The seasonally adjusted S&P Global UK PMI Composite
Output Index* registered 54.1 in April, up from 52.8 in March and in positive territory for the sixth consecutive month. Moreover, the latest reading signalled the fastest expansion of private sector business activity since April 2023.
It has been as so often for the UK economy services driven.
Stronger output growth was driven by a robust and
accelerated upturn in the service economy. Manufacturing
production meanwhile returned to contraction, although
the decline was only marginal. There was a similar pattern
for order books, with service providers reporting a faster rise while goods producers experienced a renewed downturn.
I am not sure where S&P are going with this though as the previous lower readings were supposed to give this level of growth.
The latest survey results are consistent
with the UK economy growing at a quarterly rate of 0.4% and therefore pulling further out of last year’s shallow recession.
Even what seems a minor statement like “shallow recession” will produce itchy shirt collars at the Bank of England. After all their forecast was for a deep recession with economic output falling by 2%
Comment
As you can see the Bank of England has dug several holes for itself with its policies. One could reasonably argue that over the past few years it has made the UK’s economic performance worse rather than better. It fed then ignored an inflationary boom and in return for an orgy of QE bond buying and interest-rate cuts we got very little economic growth. In an way I think that this from the Office for National Statistics earlier rather sums up the state of play.

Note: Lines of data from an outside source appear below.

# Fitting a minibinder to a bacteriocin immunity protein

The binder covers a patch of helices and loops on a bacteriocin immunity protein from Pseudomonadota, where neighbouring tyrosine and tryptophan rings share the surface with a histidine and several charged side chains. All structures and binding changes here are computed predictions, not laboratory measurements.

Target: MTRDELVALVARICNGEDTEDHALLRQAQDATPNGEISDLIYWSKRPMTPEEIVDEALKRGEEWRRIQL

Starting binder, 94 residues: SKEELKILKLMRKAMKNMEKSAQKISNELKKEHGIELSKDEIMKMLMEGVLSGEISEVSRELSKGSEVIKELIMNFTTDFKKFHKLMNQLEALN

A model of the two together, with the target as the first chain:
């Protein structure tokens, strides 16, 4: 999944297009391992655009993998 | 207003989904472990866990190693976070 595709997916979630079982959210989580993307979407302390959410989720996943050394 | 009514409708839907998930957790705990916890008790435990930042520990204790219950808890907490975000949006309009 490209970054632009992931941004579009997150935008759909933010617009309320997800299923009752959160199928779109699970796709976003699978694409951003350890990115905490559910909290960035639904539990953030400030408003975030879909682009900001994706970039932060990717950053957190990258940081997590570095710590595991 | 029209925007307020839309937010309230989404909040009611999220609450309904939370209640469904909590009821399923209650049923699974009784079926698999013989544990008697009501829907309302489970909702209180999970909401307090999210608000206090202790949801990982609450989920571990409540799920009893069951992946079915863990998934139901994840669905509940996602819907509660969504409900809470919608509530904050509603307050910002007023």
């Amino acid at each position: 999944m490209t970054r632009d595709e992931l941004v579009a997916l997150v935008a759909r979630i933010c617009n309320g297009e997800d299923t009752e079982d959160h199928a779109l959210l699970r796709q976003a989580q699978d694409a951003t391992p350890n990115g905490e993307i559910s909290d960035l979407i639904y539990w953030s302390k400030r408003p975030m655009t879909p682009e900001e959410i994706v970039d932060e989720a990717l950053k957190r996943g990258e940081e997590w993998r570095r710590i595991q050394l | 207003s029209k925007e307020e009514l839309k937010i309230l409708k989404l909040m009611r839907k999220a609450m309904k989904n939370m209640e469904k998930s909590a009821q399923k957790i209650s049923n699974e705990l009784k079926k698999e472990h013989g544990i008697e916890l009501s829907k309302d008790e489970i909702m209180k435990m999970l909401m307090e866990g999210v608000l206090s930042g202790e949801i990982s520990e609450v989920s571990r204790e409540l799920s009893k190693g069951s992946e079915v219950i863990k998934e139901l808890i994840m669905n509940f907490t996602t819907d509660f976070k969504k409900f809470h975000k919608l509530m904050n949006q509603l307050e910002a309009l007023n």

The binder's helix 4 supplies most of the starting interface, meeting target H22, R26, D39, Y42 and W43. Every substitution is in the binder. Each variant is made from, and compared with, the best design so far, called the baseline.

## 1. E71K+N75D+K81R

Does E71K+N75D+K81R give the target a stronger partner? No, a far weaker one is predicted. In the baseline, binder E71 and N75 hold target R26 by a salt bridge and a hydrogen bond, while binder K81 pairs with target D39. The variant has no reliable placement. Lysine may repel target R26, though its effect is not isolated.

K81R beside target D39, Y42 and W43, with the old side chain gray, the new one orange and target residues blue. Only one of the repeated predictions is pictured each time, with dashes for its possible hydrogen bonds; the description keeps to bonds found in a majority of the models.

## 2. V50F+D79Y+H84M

Public service productivity in Quarter 4 2023 is estimated to be 6.8% below its pre-coronavirus (COVID-19) pandemic peak (Quarter 4 2019) but has remained relatively stable since Quarter 2 (Apr to June) 2021 through the post-pandemic period.
But fortunately the economy looks as though it is recovering in spite of their meddling. Although that does rely on the PMI release to some extent other numbers have been consistent with it.